Two Exhibitions, N.O.A.R.

Two Exhibitions

by Natalie Rinehart

Troy Dugas: Falstaff, 2009

CIGAR, BOURBON, BEER and various other consumer product labels are the primary medium for Troy Dugas” work. The artist recycles these often-discarded commercial signifiers, transforming them into elaborate tapestries comprised of intricate patterns, color and overall compositional play. Dugas says of his work, “At first glance my work is very serious, very organized. But when you investigate it, I think it”s kind of funny. Not as serious as it first appears. I think I”m creating abstract minimal art but with a more grassroots relatable sensibility.” Curiously, the artist engages in an almost traditional mode of domestic endeavor – Dugas acknowledges, “My work is heavily influenced by quilting and crochet.”

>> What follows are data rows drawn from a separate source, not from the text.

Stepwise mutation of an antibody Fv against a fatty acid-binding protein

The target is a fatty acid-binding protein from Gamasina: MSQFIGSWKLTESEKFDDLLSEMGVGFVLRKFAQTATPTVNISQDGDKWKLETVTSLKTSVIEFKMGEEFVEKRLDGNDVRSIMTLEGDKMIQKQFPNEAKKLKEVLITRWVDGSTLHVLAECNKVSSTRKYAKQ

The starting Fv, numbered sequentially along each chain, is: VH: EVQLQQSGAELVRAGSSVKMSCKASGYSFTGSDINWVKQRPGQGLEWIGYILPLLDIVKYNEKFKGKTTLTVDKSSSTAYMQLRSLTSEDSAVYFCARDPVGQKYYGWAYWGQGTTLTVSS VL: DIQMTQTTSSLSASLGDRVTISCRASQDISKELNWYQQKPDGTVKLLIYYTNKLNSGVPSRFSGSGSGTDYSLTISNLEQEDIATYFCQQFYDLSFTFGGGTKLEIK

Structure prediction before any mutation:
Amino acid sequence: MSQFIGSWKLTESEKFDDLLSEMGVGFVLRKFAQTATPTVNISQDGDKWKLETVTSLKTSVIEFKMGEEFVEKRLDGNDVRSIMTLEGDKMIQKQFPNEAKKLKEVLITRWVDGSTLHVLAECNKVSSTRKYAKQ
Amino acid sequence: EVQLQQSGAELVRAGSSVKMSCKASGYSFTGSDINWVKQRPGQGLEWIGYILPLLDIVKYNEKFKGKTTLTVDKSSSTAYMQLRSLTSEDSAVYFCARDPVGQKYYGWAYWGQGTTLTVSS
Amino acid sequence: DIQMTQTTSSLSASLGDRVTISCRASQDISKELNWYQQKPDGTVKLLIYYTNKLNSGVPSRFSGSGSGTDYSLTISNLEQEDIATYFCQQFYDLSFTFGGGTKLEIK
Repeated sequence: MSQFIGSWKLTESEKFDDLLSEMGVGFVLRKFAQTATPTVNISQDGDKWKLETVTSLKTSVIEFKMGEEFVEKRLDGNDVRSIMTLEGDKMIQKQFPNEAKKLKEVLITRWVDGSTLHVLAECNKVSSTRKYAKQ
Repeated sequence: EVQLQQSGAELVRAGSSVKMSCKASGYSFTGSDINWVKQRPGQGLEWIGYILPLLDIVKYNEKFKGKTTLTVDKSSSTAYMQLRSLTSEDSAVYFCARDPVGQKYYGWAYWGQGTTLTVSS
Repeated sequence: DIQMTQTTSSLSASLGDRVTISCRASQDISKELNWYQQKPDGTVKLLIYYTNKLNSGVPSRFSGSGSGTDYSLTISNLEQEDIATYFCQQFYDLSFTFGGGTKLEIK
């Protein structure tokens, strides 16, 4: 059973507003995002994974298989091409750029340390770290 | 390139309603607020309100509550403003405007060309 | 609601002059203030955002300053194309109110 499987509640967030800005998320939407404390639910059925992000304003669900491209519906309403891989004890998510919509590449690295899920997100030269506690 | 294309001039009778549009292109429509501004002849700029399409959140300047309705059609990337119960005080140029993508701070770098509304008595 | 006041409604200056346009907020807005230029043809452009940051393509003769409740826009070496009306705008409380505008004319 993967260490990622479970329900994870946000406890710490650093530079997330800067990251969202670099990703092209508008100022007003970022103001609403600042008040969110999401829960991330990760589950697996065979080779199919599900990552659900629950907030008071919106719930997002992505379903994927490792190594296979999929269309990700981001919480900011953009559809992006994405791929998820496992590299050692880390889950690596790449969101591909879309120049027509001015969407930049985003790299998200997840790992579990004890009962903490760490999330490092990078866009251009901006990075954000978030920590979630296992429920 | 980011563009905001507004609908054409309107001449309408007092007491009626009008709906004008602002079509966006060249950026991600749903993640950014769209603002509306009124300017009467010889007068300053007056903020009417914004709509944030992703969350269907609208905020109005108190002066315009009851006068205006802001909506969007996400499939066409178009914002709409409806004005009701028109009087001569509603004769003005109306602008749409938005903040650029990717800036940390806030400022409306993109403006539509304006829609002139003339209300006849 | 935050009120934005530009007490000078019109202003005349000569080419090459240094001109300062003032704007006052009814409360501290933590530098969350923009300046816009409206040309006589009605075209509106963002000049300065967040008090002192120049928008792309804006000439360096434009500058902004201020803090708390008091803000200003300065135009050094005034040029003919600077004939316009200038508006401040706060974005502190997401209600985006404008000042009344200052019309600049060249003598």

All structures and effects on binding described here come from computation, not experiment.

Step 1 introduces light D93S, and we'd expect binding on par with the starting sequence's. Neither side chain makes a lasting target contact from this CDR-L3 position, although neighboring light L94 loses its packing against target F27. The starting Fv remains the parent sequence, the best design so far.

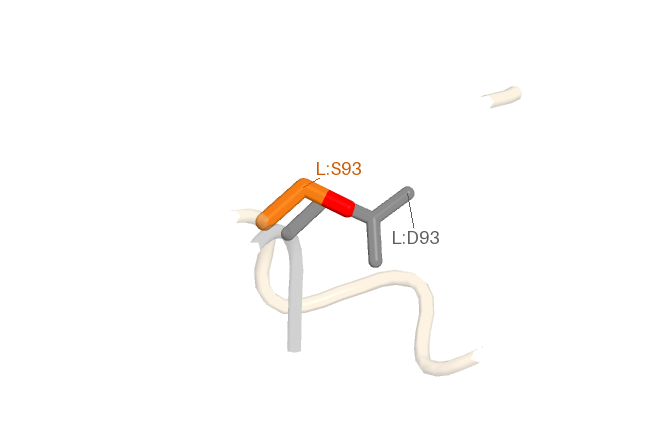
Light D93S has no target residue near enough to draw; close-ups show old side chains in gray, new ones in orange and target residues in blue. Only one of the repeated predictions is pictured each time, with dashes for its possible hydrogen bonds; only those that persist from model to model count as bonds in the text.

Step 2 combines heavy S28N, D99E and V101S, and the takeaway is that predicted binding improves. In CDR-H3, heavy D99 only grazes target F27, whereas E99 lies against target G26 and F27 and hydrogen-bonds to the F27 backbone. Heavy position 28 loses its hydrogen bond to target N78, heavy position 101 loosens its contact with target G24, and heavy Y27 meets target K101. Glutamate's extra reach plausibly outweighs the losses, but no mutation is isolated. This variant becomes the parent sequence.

One particularly beautiful piece with a local reference is Falstaff. Constructed from beer labels and measuring sixty by sixty inches, the predominantly yellow piece emerges like a brilliant and poetic mandala. Labels from the local Falstaff brewery, are carefully arranged in a painstaking, near perfect symmetry. Other works such as Perfection in Red and Be Green metamorphize various labels with their text, into intense linear minimal color fields. With these ironically organic constructions the artist completes the final commercial evolution of the work, where the art is the sole remaining object left for consumable potential.